Once again, Twain’s gift for detailed observation of the natural world is combined with his ability to spy out the follies and inconsistencies of human behavior, as when he travels to Kealakekua Bay on what is now called “the Big Island” of Hawaii, and visits the spot where Captain James Cook was killed by indigenous Hawaiians in 1778. It is a striking place in terms of landscape – “[A] little flat plain, on which stands a cocoanut grove and some ruined houses; a steep wall of lava, a thousand feet high at the upper end and three or four hundred at the lower, comes down from the mountain and bounds the inner extremity of it” (p. 511). But Twain warns the reader against romanticizing the death of Captain Cook:
Plain unvarnished history takes the romance out of Captain Cook’s assassination, and renders a deliberate verdict of justified homicide. Wherever he went among the islands, he was cordially received and welcomed by the inhabitants, and his ships lavishly supplied with all manner of food. He returned these kindnesses with insult and ill-treatment….Small blame should attach to the natives for the killing of Cook. They treated him well. In return, he abused them. He and his men inflicted bodily injury upon many of them at different times, and killed at least three of them before they offered any proportionate retaliation. (pp. 512-13)
And indeed, the historical record indicates that Captain Cook’s killing occurred while he was trying to kidnap the Hawaiian monarch Kalani‘opu‘u in order to secure the return of a stolen boat.

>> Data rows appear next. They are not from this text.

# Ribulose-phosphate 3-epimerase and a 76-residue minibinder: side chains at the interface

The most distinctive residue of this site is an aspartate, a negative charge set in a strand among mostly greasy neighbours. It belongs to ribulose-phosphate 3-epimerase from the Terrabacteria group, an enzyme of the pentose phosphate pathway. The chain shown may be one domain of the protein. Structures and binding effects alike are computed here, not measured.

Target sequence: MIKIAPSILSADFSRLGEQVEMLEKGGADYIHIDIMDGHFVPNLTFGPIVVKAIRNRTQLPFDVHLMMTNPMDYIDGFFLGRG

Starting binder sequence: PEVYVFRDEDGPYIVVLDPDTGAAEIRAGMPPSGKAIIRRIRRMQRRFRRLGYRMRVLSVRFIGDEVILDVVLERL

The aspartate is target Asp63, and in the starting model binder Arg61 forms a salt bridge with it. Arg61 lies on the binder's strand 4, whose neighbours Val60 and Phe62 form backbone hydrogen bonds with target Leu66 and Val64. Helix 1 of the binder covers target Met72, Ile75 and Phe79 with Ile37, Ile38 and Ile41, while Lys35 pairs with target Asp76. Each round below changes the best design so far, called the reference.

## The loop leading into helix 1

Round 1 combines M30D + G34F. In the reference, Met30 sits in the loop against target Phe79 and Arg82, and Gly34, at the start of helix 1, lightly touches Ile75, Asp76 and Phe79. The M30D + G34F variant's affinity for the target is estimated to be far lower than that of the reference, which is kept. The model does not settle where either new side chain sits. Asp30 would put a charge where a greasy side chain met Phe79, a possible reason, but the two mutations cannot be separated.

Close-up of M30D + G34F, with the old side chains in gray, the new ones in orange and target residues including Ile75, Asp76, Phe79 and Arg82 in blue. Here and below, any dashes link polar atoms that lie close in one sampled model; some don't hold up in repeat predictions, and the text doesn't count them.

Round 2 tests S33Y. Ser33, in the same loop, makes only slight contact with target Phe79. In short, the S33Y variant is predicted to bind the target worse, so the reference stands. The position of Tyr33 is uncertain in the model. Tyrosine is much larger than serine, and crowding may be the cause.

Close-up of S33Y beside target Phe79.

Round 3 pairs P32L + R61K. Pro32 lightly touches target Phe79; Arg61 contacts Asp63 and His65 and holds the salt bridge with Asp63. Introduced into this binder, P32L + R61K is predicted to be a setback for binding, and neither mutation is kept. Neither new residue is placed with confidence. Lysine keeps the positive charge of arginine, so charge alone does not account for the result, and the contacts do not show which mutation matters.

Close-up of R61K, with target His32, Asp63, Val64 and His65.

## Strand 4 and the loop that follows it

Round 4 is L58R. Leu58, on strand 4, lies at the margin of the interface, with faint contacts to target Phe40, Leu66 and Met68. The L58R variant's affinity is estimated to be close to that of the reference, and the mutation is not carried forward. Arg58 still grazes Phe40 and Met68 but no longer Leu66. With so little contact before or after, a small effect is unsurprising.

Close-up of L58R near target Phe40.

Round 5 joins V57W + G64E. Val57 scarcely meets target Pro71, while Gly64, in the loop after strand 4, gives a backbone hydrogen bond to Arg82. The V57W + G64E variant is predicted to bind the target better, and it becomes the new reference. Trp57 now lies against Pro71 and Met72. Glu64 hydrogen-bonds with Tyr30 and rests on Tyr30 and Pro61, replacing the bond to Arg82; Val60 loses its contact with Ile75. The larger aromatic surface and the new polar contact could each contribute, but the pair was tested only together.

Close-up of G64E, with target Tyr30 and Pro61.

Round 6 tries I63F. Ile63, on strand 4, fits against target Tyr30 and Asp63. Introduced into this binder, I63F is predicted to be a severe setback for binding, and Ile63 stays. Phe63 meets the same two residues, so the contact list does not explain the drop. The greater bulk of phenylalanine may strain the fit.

Twain is right: people around the world do tend to react badly to an attempt to kidnap their head of state.
Anyone who appreciates the literary artistry of Mark Twain’s canonical novels, from Adventures of Huckleberry Finn (1885) to A Connecticut Yankee in King Arthur’s Court (1889), will enjoy seeing the great Missouri author honing his literary skills in the frontier West in Roughing It.